In Menard v Archdiocese of Boston, Slip Op. (Mass. 2020), the trial court considered the plaintiff’s employment contract and an article the Plaintiff wrote for the church newsletter in which the Plaintiff described the duties incumbent upon Plaintiff’s position.  The consideration led to dismissal of the lawsuit pursuant to the Ministerial Exception.  The appellate court affirmed.  The Plaintiff was a Director of Music Ministries and could not be a priest or pastor.  But, her duties as Director of Music “presuppose a significant knowledge of her faith’s musical canon, and the ability to transmit that knowledge and “convey[] the Church’s message.””  The decision was based on the newest United States Supreme Court pronouncement in Our Lady of Guadalupe Sch. v Morrissey-Berru, U.S. Supreme Ct., Nos. 19-267 & 19-348, slip op. at 18 (July 8, 2020) which taught that “what matters, at bottom, is what an employee does.”

In cases of this type an employment contract is an invaluable documentation of the religious and secular duties of the employee.  In this case, because the employee was of some longevity, the employee wrote a church newsletter article that dovetailed with the contract and explained the duties in the Plaintiff’s own words.  Church newsletters are often invaluable sources of this type of information.  Oddly, many churches do not keep file copies (paper or digital).
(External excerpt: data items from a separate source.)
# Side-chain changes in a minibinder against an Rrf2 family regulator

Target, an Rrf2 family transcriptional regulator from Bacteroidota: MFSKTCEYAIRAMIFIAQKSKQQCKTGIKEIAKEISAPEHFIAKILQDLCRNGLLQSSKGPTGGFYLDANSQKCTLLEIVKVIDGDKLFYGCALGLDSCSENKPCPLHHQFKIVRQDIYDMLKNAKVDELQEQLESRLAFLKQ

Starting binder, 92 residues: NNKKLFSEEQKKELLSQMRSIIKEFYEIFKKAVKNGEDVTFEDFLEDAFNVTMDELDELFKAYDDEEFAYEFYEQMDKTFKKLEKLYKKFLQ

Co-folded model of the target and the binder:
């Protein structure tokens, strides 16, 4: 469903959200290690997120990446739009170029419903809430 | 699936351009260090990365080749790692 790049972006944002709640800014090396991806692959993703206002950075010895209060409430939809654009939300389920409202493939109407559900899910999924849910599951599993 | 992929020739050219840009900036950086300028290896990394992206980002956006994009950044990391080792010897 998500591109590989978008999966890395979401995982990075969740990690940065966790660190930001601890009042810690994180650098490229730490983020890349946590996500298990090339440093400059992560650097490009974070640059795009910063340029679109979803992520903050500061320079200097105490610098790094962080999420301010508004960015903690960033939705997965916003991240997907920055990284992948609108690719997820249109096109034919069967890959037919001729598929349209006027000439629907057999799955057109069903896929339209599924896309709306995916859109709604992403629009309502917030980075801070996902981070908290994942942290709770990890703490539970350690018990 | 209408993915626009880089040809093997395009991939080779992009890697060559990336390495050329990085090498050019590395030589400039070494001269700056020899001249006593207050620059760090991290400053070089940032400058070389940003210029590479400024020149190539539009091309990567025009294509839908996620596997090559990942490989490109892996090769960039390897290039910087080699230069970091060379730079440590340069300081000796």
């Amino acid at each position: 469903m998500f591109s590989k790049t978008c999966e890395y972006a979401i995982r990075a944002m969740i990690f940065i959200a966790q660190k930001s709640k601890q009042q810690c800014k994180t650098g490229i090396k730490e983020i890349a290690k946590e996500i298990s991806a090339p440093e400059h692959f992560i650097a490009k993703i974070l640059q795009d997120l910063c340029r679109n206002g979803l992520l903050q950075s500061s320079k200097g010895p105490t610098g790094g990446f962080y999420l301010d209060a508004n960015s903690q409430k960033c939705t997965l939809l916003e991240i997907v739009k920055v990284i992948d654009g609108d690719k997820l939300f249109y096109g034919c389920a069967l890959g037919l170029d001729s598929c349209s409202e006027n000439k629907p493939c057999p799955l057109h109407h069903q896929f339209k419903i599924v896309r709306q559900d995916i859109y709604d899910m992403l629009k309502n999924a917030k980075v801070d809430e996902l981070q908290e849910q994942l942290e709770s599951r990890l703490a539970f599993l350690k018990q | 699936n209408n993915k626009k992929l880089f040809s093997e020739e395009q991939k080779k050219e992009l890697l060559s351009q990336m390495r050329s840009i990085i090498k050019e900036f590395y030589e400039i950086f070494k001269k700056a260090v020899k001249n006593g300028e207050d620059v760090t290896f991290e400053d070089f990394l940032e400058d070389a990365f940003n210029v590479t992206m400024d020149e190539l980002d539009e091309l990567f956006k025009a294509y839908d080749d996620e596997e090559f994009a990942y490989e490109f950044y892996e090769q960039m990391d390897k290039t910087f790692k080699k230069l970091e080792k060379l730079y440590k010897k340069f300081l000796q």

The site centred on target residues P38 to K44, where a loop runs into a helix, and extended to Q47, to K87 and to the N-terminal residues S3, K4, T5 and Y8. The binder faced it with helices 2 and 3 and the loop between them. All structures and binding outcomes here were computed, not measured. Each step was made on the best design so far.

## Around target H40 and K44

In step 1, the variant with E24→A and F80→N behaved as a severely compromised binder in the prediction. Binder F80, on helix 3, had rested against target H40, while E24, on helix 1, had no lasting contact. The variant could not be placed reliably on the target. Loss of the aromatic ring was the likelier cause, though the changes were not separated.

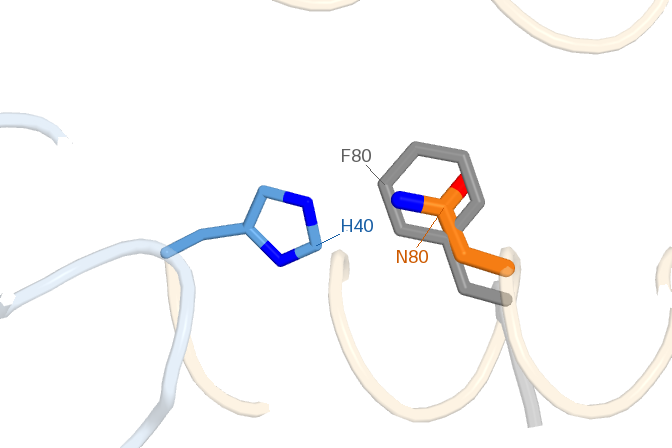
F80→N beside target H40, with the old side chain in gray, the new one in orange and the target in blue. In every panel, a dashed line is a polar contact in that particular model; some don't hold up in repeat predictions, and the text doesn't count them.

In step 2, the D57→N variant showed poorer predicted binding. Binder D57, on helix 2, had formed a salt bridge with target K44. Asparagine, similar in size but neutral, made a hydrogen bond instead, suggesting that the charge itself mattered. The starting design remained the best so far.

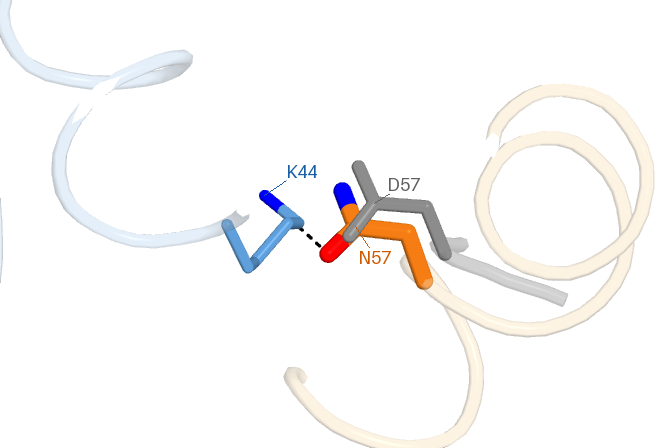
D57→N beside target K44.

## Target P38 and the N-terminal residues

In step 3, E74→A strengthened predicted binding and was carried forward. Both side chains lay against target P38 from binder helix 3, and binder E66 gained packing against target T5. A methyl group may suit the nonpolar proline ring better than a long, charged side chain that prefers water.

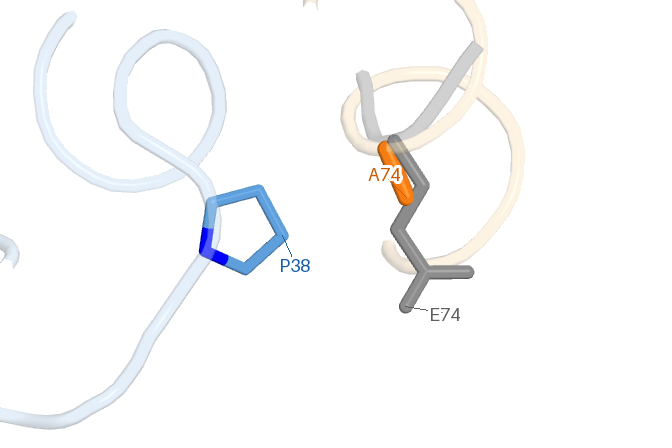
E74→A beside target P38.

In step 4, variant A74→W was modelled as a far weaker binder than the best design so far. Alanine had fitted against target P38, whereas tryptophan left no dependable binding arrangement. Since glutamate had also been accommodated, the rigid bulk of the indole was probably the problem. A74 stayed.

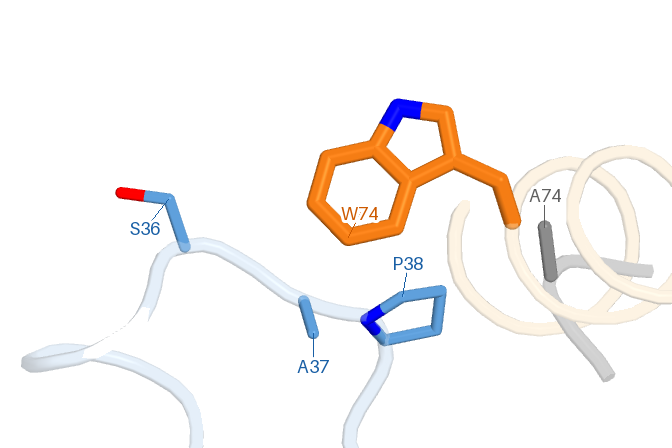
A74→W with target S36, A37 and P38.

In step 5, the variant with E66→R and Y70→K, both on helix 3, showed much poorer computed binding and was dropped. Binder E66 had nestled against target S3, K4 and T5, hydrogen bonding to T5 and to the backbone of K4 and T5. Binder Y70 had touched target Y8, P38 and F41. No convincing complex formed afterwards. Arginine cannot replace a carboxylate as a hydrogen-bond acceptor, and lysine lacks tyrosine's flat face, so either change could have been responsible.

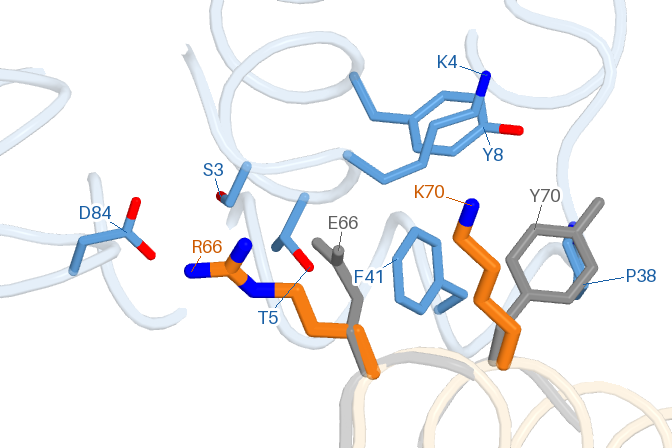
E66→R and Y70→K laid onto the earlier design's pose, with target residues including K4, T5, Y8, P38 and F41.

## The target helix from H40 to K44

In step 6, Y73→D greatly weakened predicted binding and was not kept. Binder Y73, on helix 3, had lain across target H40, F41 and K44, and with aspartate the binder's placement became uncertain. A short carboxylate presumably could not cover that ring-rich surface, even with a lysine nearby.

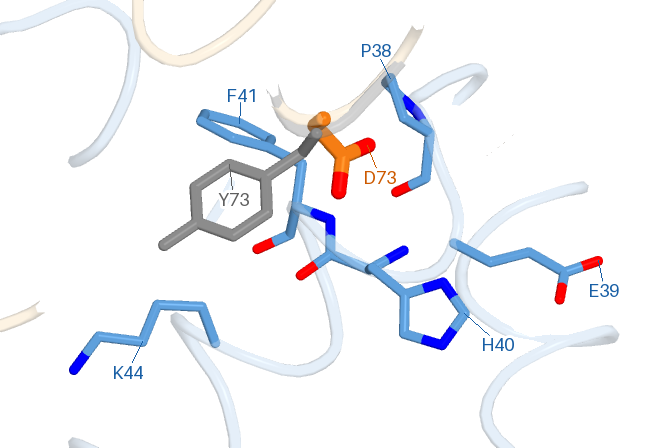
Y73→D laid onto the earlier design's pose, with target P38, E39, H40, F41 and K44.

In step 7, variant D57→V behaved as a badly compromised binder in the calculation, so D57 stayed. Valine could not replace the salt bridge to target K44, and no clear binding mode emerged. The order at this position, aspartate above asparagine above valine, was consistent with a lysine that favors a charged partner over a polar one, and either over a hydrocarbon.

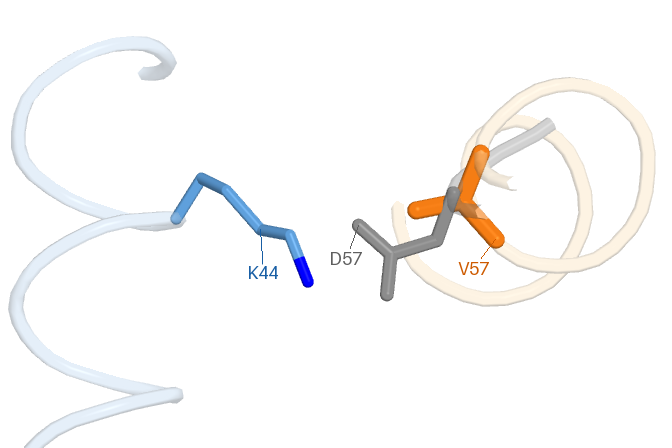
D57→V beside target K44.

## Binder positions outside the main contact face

A PICTURE IS WORTH A LAWSUIT

Even in light of recent Supreme Court decisions regarding federal employment claims against churches and parachurch organizations, some common law tort claims remain actionable against churches.  We have reported many times regarding defamation claims.  Defamation that is solely internal in the organization or in the web of organizations that make up a denominational authority is not likely to remain actionable long if it is at all.  Defamation between different organizations in the same denomination, or to outsiders, may or may not be the foundation of viable claims.

In McRaney v North American Mission Board, Southern Baptist Convention, Slip Op. (5th Cir. 2020), the United States Court of Appeals for the 5th Circuit reversed the dismissal entered by the trial court.  The Court of Appeals held that the dismissal was premature because the Complaint, the first document in a federal civil lawsuit, stated a civil claim and did not on its face appear to raise ecclesiastical issues.  Also, the case was not brought as an employment claim.  The only theories of recovery espoused were for intentional interference with business relationships, defamation, and intentional infliction of emotional distress.  The Plaintiff was formerly employed as the Executive Director of the General Mission Board of Maryland / Delaware.  The Plaintiff alleged the Defendant made false statements about him that caused him to be fired from his position, caused him to be “uninvited” to speak at a large mission symposium, and posted a picture of him at the Defendant’s offices to malign him.  On remand, discovery may still lead to dismissal of the case by motion for summary judgment, in which more may be considered than merely the contents up to the four corners of the Complaint.

The lesson to be learned is that there are litigation risks other than wrongful termination and federal employment law claims.  While defamation cases are rarely successful, churches communicating negative information about a former employee to a prospective new employer should do so only to protect the public good rather than merely because an employee fell out of favor or left hard feelings.